ASSIGNED TASK:
Hunt through the entries for the word "MRERFRFRSLFFFDPDATREEIIRTMKERLERVRRDFLENGSMSASMLRRYFLLLDFLRALERQRR" and copy each line in which it appears.

EXTRACTED ENTRIES:
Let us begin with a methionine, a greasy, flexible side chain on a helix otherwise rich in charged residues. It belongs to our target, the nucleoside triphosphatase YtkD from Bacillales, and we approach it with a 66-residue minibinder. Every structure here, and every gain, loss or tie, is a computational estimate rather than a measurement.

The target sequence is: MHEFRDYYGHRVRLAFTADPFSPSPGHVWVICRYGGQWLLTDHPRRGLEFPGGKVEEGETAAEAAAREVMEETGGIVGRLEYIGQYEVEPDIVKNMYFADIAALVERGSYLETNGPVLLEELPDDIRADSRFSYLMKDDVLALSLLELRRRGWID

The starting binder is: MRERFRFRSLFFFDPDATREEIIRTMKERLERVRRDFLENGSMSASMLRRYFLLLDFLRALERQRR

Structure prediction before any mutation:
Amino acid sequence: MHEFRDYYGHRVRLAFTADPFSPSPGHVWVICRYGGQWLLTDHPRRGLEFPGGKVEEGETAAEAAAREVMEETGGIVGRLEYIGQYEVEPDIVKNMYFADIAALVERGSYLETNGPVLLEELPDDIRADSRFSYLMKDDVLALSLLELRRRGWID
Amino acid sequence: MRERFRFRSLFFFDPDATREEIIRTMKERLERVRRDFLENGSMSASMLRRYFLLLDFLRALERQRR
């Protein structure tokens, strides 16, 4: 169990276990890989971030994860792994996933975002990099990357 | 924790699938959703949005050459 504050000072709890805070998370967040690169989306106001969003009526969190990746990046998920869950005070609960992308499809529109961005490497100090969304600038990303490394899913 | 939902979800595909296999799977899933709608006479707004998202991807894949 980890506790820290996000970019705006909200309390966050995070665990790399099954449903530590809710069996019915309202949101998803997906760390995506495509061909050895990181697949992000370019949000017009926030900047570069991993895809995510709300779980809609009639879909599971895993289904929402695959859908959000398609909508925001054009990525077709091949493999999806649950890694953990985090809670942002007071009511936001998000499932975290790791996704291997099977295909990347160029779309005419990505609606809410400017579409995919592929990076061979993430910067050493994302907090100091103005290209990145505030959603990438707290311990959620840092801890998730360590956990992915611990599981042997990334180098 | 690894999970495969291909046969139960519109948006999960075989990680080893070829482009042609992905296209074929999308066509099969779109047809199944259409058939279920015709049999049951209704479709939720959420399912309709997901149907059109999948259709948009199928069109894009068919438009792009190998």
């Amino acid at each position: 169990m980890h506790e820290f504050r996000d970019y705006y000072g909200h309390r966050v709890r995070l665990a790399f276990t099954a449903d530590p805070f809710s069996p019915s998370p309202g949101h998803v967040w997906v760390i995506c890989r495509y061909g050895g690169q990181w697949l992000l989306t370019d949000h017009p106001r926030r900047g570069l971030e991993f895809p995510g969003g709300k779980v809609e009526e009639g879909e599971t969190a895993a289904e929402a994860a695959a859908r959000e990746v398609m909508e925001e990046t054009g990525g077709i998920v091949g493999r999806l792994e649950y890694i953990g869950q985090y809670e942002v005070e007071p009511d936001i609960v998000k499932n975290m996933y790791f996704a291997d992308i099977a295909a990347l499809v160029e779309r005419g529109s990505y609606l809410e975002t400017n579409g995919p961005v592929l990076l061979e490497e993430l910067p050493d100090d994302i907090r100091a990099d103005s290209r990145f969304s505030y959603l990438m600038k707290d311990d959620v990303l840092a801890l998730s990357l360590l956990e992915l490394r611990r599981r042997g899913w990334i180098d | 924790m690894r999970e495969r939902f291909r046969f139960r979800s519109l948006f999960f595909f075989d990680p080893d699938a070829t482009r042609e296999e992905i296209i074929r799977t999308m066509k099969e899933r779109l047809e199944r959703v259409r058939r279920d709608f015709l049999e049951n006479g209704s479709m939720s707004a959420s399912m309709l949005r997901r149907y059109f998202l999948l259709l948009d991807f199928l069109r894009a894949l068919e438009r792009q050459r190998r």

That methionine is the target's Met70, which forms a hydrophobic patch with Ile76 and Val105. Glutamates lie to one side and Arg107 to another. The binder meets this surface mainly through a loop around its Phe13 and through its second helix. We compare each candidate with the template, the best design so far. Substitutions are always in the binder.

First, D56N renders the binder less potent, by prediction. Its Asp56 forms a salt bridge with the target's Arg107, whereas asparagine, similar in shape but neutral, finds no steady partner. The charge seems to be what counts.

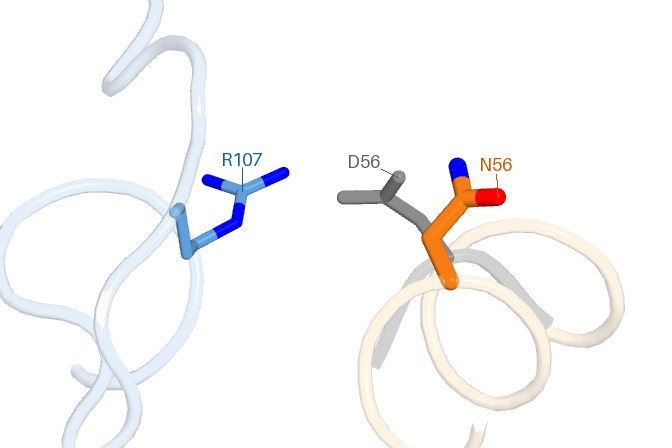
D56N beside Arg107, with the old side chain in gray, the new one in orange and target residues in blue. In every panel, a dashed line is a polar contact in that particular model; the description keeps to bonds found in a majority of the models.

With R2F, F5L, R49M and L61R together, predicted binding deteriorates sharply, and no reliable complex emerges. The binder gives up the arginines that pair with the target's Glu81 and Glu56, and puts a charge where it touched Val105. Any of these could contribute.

SOLUTION TO THIS TASK:
The starting binder is: MRERFRFRSLFFFDPDATREEIIRTMKERLERVRRDFLENGSMSASMLRRYFLLLDFLRALERQRR
Amino acid sequence: MRERFRFRSLFFFDPDATREEIIRTMKERLERVRRDFLENGSMSASMLRRYFLLLDFLRALERQRR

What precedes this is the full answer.